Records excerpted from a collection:
((
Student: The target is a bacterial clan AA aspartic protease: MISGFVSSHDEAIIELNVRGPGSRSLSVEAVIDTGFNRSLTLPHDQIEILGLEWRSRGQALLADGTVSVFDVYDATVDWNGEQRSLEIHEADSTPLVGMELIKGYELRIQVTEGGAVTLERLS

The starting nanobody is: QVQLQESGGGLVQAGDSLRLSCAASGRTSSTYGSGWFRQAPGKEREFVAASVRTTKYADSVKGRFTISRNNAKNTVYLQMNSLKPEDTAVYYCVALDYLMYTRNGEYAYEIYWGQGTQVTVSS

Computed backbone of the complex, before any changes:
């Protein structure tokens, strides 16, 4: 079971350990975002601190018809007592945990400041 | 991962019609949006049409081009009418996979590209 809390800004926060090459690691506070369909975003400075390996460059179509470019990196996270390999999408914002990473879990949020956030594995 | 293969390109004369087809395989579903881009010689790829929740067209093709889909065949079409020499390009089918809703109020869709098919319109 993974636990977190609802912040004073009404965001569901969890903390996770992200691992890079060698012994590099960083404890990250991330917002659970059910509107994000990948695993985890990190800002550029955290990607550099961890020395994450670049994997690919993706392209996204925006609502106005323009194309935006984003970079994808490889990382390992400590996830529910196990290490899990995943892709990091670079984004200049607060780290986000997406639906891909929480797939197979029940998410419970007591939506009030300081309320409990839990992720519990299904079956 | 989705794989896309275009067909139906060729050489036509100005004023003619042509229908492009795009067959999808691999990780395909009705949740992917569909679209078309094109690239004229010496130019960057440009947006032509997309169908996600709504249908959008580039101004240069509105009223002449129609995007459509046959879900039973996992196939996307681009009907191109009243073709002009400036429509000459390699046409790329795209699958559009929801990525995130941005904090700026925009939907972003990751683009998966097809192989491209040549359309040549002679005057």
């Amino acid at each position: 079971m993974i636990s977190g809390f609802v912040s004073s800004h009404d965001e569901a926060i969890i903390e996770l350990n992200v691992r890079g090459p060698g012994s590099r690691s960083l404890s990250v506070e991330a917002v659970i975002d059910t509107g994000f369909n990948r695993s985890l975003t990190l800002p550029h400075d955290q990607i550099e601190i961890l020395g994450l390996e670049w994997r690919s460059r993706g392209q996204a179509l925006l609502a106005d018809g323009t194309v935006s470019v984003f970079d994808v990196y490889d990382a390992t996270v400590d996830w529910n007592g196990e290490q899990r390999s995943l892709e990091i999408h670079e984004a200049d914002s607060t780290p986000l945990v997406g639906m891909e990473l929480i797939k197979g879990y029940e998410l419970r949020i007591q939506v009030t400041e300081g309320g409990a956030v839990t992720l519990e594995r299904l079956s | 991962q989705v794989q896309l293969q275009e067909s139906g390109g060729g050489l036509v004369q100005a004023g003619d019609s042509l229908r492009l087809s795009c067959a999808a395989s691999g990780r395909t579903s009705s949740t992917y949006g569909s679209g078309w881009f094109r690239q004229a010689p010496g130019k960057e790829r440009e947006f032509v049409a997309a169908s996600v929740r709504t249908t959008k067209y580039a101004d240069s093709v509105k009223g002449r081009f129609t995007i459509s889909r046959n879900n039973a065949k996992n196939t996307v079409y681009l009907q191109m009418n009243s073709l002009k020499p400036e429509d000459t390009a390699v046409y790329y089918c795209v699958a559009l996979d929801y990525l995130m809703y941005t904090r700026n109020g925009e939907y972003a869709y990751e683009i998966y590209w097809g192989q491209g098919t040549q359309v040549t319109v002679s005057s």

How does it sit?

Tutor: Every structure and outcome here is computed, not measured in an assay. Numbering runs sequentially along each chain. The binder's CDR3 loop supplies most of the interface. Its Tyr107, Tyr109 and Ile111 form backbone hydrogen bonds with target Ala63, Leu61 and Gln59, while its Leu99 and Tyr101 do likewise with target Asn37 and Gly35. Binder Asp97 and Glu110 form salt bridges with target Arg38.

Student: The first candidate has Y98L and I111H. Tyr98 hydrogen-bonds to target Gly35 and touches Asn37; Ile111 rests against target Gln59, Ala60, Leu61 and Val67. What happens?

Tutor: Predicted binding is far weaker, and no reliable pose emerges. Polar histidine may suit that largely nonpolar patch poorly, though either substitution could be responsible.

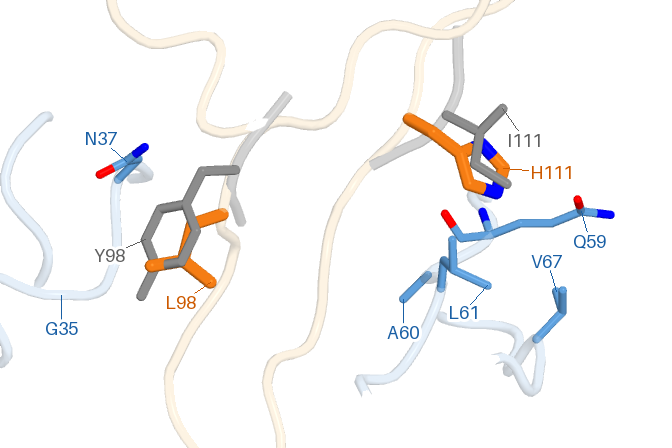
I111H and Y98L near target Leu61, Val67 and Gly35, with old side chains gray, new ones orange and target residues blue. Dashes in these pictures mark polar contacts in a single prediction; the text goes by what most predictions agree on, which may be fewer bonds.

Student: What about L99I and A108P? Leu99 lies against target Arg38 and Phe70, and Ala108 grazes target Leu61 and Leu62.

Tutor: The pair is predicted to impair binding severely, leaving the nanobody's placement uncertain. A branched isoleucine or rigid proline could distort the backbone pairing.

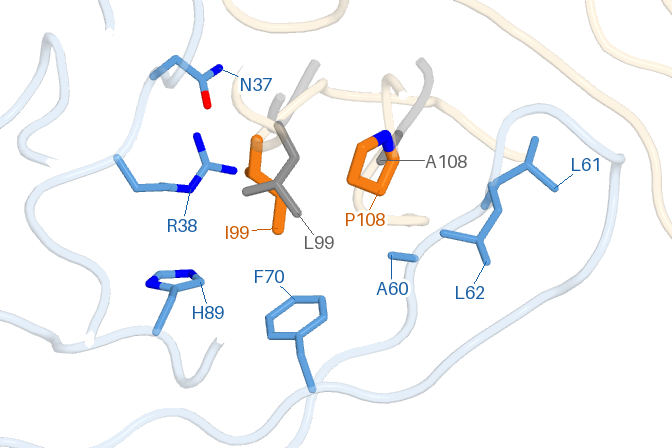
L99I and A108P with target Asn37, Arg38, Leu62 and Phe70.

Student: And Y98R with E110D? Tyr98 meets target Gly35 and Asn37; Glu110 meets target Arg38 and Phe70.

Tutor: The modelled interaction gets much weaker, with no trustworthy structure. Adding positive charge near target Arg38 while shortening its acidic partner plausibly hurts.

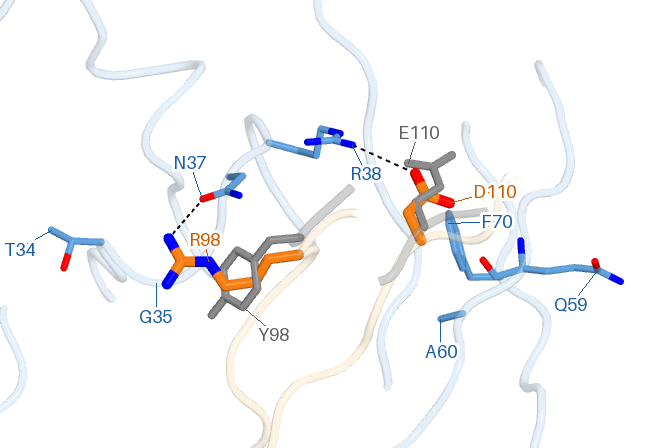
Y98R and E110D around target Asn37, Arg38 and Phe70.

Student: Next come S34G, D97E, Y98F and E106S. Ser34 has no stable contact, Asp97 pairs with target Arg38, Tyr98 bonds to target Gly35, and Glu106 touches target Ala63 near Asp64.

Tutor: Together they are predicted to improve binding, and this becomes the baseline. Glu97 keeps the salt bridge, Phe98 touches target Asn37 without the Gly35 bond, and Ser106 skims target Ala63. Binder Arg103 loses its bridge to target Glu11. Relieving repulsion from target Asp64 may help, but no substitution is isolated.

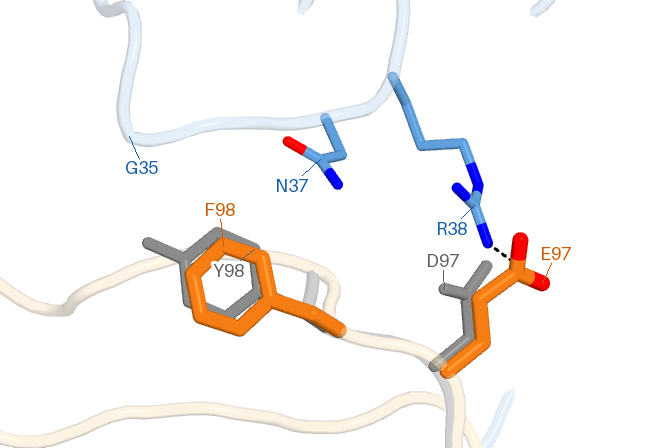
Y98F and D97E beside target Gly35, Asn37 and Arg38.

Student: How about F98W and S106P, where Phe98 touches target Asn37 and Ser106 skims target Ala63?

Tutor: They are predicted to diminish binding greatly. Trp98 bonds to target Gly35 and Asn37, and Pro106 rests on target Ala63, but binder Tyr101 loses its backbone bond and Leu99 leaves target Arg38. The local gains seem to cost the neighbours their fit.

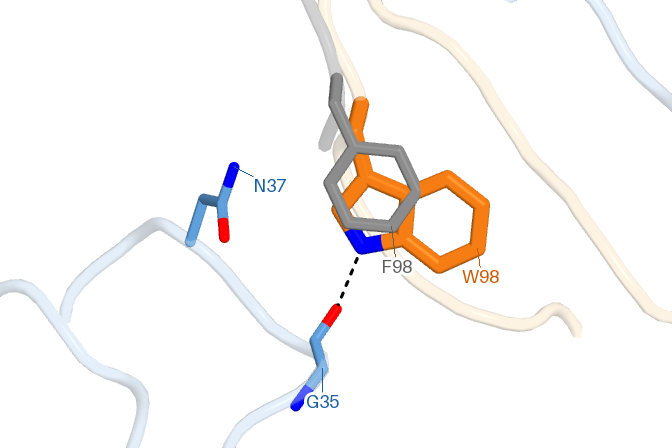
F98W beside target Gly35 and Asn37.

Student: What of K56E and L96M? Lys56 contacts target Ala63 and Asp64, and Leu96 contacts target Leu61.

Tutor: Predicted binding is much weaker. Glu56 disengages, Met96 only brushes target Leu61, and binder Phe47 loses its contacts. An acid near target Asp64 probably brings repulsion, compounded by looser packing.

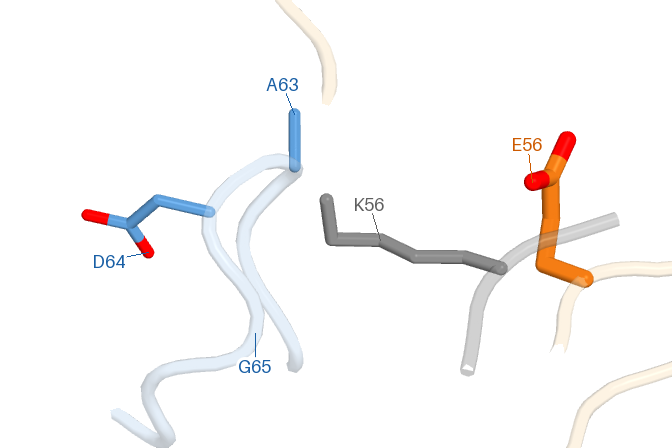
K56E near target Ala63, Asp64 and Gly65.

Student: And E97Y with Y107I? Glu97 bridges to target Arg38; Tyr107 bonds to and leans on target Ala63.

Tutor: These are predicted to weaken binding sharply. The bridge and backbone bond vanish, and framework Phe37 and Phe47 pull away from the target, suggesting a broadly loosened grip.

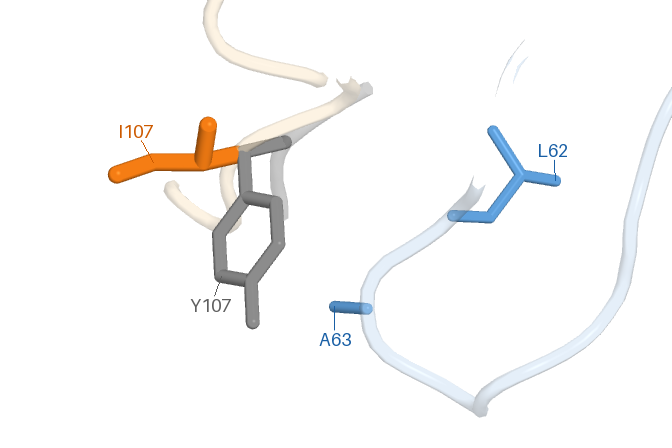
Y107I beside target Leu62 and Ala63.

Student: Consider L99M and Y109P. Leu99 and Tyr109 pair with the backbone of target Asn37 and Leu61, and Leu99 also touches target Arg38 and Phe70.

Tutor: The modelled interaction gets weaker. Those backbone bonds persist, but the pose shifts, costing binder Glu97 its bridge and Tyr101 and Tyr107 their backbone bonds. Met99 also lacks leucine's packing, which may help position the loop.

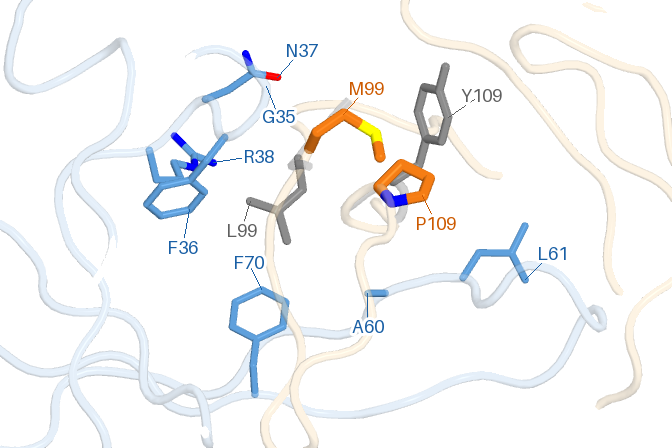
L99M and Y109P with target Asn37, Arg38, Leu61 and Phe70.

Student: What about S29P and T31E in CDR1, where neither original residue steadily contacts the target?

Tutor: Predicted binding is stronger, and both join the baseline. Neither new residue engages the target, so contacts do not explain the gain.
))
Assigned task:
An exact copy of every entry, without pictures, should be your output.

Response to this task:
Student: The target is a bacterial clan AA aspartic protease: MISGFVSSHDEAIIELNVRGPGSRSLSVEAVIDTGFNRSLTLPHDQIEILGLEWRSRGQALLADGTVSVFDVYDATVDWNGEQRSLEIHEADSTPLVGMELIKGYELRIQVTEGGAVTLERLS

The starting nanobody is: QVQLQESGGGLVQAGDSLRLSCAASGRTSSTYGSGWFRQAPGKEREFVAASVRTTKYADSVKGRFTISRNNAKNTVYLQMNSLKPEDTAVYYCVALDYLMYTRNGEYAYEIYWGQGTQVTVSS

Computed backbone of the complex, before any changes:
């Protein structure tokens, strides 16, 4: 079971350990975002601190018809007592945990400041 | 991962019609949006049409081009009418996979590209 809390800004926060090459690691506070369909975003400075390996460059179509470019990196996270390999999408914002990473879990949020956030594995 | 293969390109004369087809395989579903881009010689790829929740067209093709889909065949079409020499390009089918809703109020869709098919319109 993974636990977190609802912040004073009404965001569901969890903390996770992200691992890079060698012994590099960083404890990250991330917002659970059910509107994000990948695993985890990190800002550029955290990607550099961890020395994450670049994997690919993706392209996204925006609502106005323009194309935006984003970079994808490889990382390992400590996830529910196990290490899990995943892709990091670079984004200049607060780290986000997406639906891909929480797939197979029940998410419970007591939506009030300081309320409990839990992720519990299904079956 | 989705794989896309275009067909139906060729050489036509100005004023003619042509229908492009795009067959999808691999990780395909009705949740992917569909679209078309094109690239004229010496130019960057440009947006032509997309169908996600709504249908959008580039101004240069509105009223002449129609995007459509046959879900039973996992196939996307681009009907191109009243073709002009400036429509000459390699046409790329795209699958559009929801990525995130941005904090700026925009939907972003990751683009998966097809192989491209040549359309040549002679005057």
């Amino acid at each position: 079971m993974i636990s977190g809390f609802v912040s004073s800004h009404d965001e569901a926060i969890i903390e996770l350990n992200v691992r890079g090459p060698g012994s590099r690691s960083l404890s990250v506070e991330a917002v659970i975002d059910t509107g994000f369909n990948r695993s985890l975003t990190l800002p550029h400075d955290q990607i550099e601190i961890l020395g994450l390996e670049w994997r690919s460059r993706g392209q996204a179509l925006l609502a106005d018809g323009t194309v935006s470019v984003f970079d994808v990196y490889d990382a390992t996270v400590d996830w529910n007592g196990e290490q899990r390999s995943l892709e990091i999408h670079e984004a200049d914002s607060t780290p986000l945990v997406g639906m891909e990473l929480i797939k197979g879990y029940e998410l419970r949020i007591q939506v009030t400041e300081g309320g409990a956030v839990t992720l519990e594995r299904l079956s | 991962q989705v794989q896309l293969q275009e067909s139906g390109g060729g050489l036509v004369q100005a004023g003619d019609s042509l229908r492009l087809s795009c067959a999808a395989s691999g990780r395909t579903s009705s949740t992917y949006g569909s679209g078309w881009f094109r690239q004229a010689p010496g130019k960057e790829r440009e947006f032509v049409a997309a169908s996600v929740r709504t249908t959008k067209y580039a101004d240069s093709v509105k009223g002449r081009f129609t995007i459509s889909r046959n879900n039973a065949k996992n196939t996307v079409y681009l009907q191109m009418n009243s073709l002009k020499p400036e429509d000459t390009a390699v046409y790329y089918c795209v699958a559009l996979d929801y990525l995130m809703y941005t904090r700026n109020g925009e939907y972003a869709y990751e683009i998966y590209w097809g192989q491209g098919t040549q359309v040549t319109v002679s005057s």

How does it sit?

Tutor: Every structure and outcome here is computed, not measured in an assay. Numbering runs sequentially along each chain. The binder's CDR3 loop supplies most of the interface. Its Tyr107, Tyr109 and Ile111 form backbone hydrogen bonds with target Ala63, Leu61 and Gln59, while its Leu99 and Tyr101 do likewise with target Asn37 and Gly35. Binder Asp97 and Glu110 form salt bridges with target Arg38.

Student: The first candidate has Y98L and I111H. Tyr98 hydrogen-bonds to target Gly35 and touches Asn37; Ile111 rests against target Gln59, Ala60, Leu61 and Val67. What happens?

Tutor: Predicted binding is far weaker, and no reliable pose emerges. Polar histidine may suit that largely nonpolar patch poorly, though either substitution could be responsible.

I111H and Y98L near target Leu61, Val67 and Gly35, with old side chains gray, new ones orange and target residues blue. Dashes in these pictures mark polar contacts in a single prediction; the text goes by what most predictions agree on, which may be fewer bonds.

Student: What about L99I and A108P? Leu99 lies against target Arg38 and Phe70, and Ala108 grazes target Leu61 and Leu62.

Tutor: The pair is predicted to impair binding severely, leaving the nanobody's placement uncertain. A branched isoleucine or rigid proline could distort the backbone pairing.

L99I and A108P with target Asn37, Arg38, Leu62 and Phe70.

Student: And Y98R with E110D? Tyr98 meets target Gly35 and Asn37; Glu110 meets target Arg38 and Phe70.

Tutor: The modelled interaction gets much weaker, with no trustworthy structure. Adding positive charge near target Arg38 while shortening its acidic partner plausibly hurts.

Y98R and E110D around target Asn37, Arg38 and Phe70.

Student: Next come S34G, D97E, Y98F and E106S. Ser34 has no stable contact, Asp97 pairs with target Arg38, Tyr98 bonds to target Gly35, and Glu106 touches target Ala63 near Asp64.

Tutor: Together they are predicted to improve binding, and this becomes the baseline. Glu97 keeps the salt bridge, Phe98 touches target Asn37 without the Gly35 bond, and Ser106 skims target Ala63. Binder Arg103 loses its bridge to target Glu11. Relieving repulsion from target Asp64 may help, but no substitution is isolated.

Y98F and D97E beside target Gly35, Asn37 and Arg38.

Student: How about F98W and S106P, where Phe98 touches target Asn37 and Ser106 skims target Ala63?

Tutor: They are predicted to diminish binding greatly. Trp98 bonds to target Gly35 and Asn37, and Pro106 rests on target Ala63, but binder Tyr101 loses its backbone bond and Leu99 leaves target Arg38. The local gains seem to cost the neighbours their fit.

F98W beside target Gly35 and Asn37.

Student: What of K56E and L96M? Lys56 contacts target Ala63 and Asp64, and Leu96 contacts target Leu61.

Tutor: Predicted binding is much weaker. Glu56 disengages, Met96 only brushes target Leu61, and binder Phe47 loses its contacts. An acid near target Asp64 probably brings repulsion, compounded by looser packing.

K56E near target Ala63, Asp64 and Gly65.

Student: And E97Y with Y107I? Glu97 bridges to target Arg38; Tyr107 bonds to and leans on target Ala63.

Tutor: These are predicted to weaken binding sharply. The bridge and backbone bond vanish, and framework Phe37 and Phe47 pull away from the target, suggesting a broadly loosened grip.

Y107I beside target Leu62 and Ala63.

Student: Consider L99M and Y109P. Leu99 and Tyr109 pair with the backbone of target Asn37 and Leu61, and Leu99 also touches target Arg38 and Phe70.

Tutor: The modelled interaction gets weaker. Those backbone bonds persist, but the pose shifts, costing binder Glu97 its bridge and Tyr101 and Tyr107 their backbone bonds. Met99 also lacks leucine's packing, which may help position the loop.

L99M and Y109P with target Asn37, Arg38, Leu61 and Phe70.

Student: What about S29P and T31E in CDR1, where neither original residue steadily contacts the target?

Tutor: Predicted binding is stronger, and both join the baseline. Neither new residue engages the target, so contacts do not explain the gain.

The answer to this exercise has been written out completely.